The frequency of 13F filings referencing Bitcoin by quarter climbed as the year progressed into 2021, although it decreased somewhat in the second and third quarters of last year to 60 mentions, in line with the on-chain data provided by CoinMetrics. However, as more discussion takes place regarding the regulation and adoption of the flagship digital asset, the number of times the SEC mentioned ‘Bitcoin’ in its filings for the fourth quarter that ended at the end of January 2022 increased by 158%, to 155 mentions, as a result of the increased volume of discussion.

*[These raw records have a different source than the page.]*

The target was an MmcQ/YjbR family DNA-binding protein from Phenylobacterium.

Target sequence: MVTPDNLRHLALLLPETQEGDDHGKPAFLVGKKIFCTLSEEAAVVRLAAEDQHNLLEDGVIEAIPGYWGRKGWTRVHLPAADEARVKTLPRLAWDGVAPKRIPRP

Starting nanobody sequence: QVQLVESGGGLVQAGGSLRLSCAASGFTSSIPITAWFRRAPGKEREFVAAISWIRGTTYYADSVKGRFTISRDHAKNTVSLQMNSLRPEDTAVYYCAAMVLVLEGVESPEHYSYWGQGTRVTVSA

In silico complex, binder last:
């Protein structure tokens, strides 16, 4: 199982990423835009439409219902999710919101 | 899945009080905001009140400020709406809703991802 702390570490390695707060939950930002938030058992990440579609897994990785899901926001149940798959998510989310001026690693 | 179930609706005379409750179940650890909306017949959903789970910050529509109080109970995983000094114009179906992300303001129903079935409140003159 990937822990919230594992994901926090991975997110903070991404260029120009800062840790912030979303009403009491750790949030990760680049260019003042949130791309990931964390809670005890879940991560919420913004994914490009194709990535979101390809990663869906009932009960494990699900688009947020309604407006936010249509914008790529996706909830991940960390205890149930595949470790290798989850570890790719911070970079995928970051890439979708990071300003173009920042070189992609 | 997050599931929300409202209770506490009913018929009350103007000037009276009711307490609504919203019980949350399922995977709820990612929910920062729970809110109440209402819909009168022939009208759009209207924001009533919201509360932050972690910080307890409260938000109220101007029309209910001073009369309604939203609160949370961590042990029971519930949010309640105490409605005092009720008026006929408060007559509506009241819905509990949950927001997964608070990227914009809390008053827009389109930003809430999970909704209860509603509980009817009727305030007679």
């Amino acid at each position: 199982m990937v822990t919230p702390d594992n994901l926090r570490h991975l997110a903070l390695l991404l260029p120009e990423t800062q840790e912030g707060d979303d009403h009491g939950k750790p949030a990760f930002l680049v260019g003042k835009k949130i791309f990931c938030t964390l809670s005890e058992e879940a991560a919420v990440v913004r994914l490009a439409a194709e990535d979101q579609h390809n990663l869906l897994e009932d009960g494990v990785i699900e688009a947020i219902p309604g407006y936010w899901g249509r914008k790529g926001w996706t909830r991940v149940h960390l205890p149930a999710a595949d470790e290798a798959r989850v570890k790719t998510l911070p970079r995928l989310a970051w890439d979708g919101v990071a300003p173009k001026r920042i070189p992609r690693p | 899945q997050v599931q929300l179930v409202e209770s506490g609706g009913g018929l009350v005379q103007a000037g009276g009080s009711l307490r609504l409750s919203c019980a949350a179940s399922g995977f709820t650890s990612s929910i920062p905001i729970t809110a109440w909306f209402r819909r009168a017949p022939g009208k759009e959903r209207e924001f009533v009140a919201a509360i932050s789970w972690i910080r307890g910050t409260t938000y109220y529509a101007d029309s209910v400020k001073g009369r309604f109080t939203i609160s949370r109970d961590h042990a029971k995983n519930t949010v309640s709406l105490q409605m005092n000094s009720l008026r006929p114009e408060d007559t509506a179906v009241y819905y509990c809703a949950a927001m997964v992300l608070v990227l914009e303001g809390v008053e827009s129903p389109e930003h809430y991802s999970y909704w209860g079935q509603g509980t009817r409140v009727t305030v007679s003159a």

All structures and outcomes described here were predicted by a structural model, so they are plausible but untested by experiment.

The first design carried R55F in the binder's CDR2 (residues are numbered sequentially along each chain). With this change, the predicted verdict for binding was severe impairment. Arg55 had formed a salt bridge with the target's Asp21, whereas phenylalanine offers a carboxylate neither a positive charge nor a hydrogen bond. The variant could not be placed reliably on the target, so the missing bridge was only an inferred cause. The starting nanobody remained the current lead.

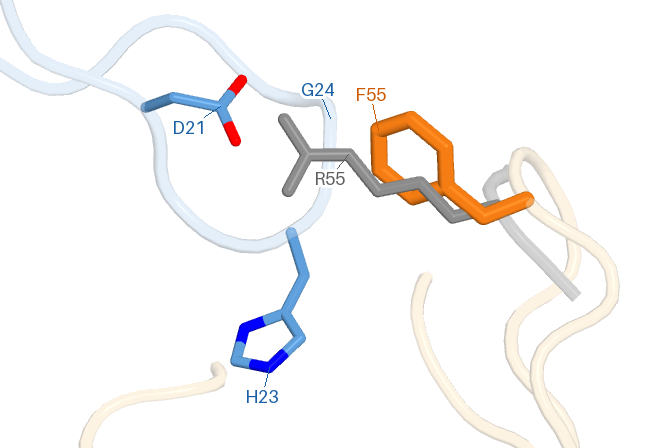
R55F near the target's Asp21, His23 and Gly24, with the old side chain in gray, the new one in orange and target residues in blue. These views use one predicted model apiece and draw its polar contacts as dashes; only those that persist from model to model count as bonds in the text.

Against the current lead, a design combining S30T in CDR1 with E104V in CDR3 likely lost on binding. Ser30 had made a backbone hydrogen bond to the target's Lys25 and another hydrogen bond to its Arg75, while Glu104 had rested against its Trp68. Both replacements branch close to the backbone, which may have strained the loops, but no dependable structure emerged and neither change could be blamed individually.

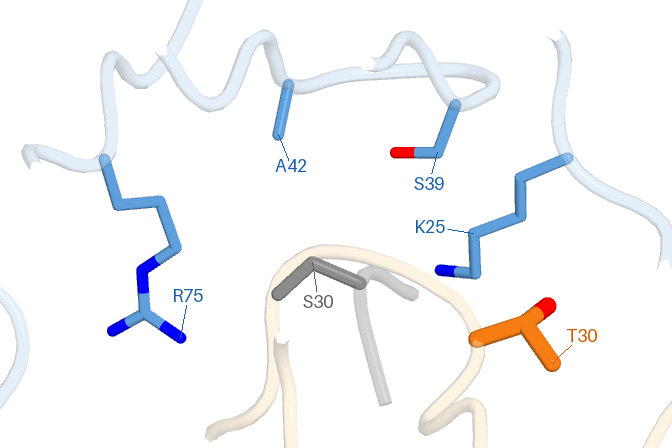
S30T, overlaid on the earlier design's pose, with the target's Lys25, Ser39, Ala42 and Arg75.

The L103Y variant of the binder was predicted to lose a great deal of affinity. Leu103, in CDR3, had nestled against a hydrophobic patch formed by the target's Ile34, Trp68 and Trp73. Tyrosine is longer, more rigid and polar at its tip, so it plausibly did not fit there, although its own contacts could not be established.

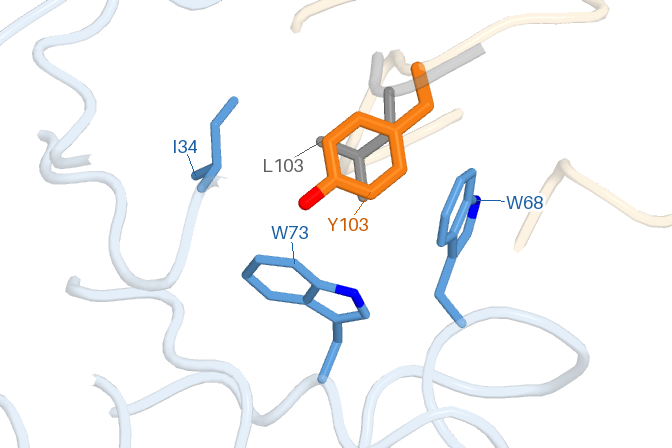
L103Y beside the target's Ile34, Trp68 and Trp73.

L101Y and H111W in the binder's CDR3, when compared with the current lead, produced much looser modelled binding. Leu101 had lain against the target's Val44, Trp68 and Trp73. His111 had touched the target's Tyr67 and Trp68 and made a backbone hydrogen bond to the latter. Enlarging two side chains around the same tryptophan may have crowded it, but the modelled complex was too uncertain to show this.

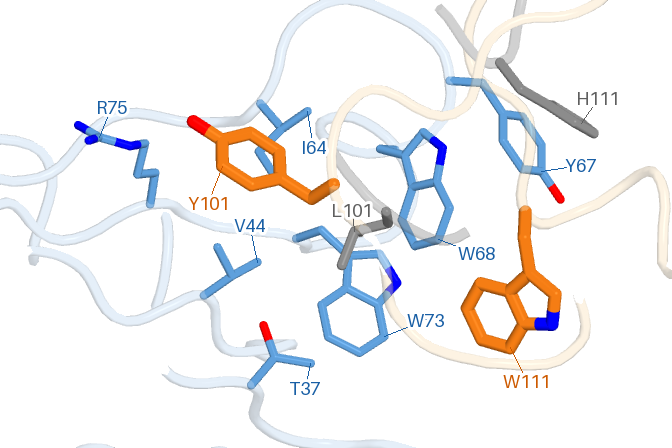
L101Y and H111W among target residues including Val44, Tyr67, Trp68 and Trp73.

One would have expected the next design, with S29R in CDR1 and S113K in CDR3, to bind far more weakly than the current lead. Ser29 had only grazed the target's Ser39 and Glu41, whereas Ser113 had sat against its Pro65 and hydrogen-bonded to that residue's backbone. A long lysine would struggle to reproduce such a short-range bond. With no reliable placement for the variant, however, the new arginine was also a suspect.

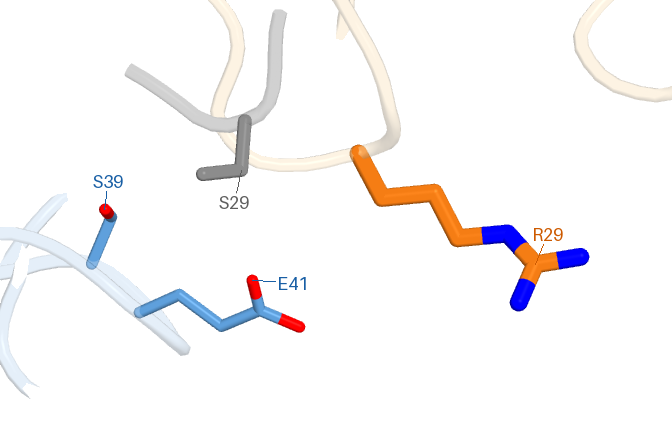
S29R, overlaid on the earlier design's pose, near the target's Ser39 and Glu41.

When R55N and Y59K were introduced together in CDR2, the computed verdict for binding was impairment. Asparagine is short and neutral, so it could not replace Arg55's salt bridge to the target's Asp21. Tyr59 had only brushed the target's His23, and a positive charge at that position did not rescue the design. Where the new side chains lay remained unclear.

SEC filings reveal interest in institutional assets
It’s worth mentioning that SEC filings might be valuable in determining institutional interest in cryptocurrency assets. For instance, investment funds having at least $100 million in assets under management (AUM) that operate and do business in the United States are required to file a 13F filing with the SEC on a quarterly basis, disclosing each fund’s holdings to the public. Whatsmore, it’s not necessary to record all of a fund’s assets, but it is necessary to report a subset of those investments, including any stakes in spot Bitcoin. Trusts and other crypto-related investment entities, on the other hand, are often mentioned. Trusts, such as Grayscale’s Bitcoin Trust (GBTC), the biggest Bitcoin trust by net asset value, have become a popular option for institutions to obtain exposure to Bitcoin. Between 2020 and 2021, GBTC’s BTC holdings climbed significantly in tandem with the growth in the number of investment funds that included BTC in their 13F filings during that time period. Til late 2021, when 13F filings referencing Bitcoin increased, GBTC holdings had plateaued; however, this represents the debut of Bitcoin ETFs such as the ProShares’ Bitcoin Strategy ETF (BITO) and Valkyrie’s Bitcoin Strategy ETF (BTF) in October 2021, which are now disclosed on 13F filings, accounting for some of the growth in distinct organizations. Consequently, in order to gauge the expanding presence of cryptocurrency in the US economy, it might be useful to examine public SEC filings.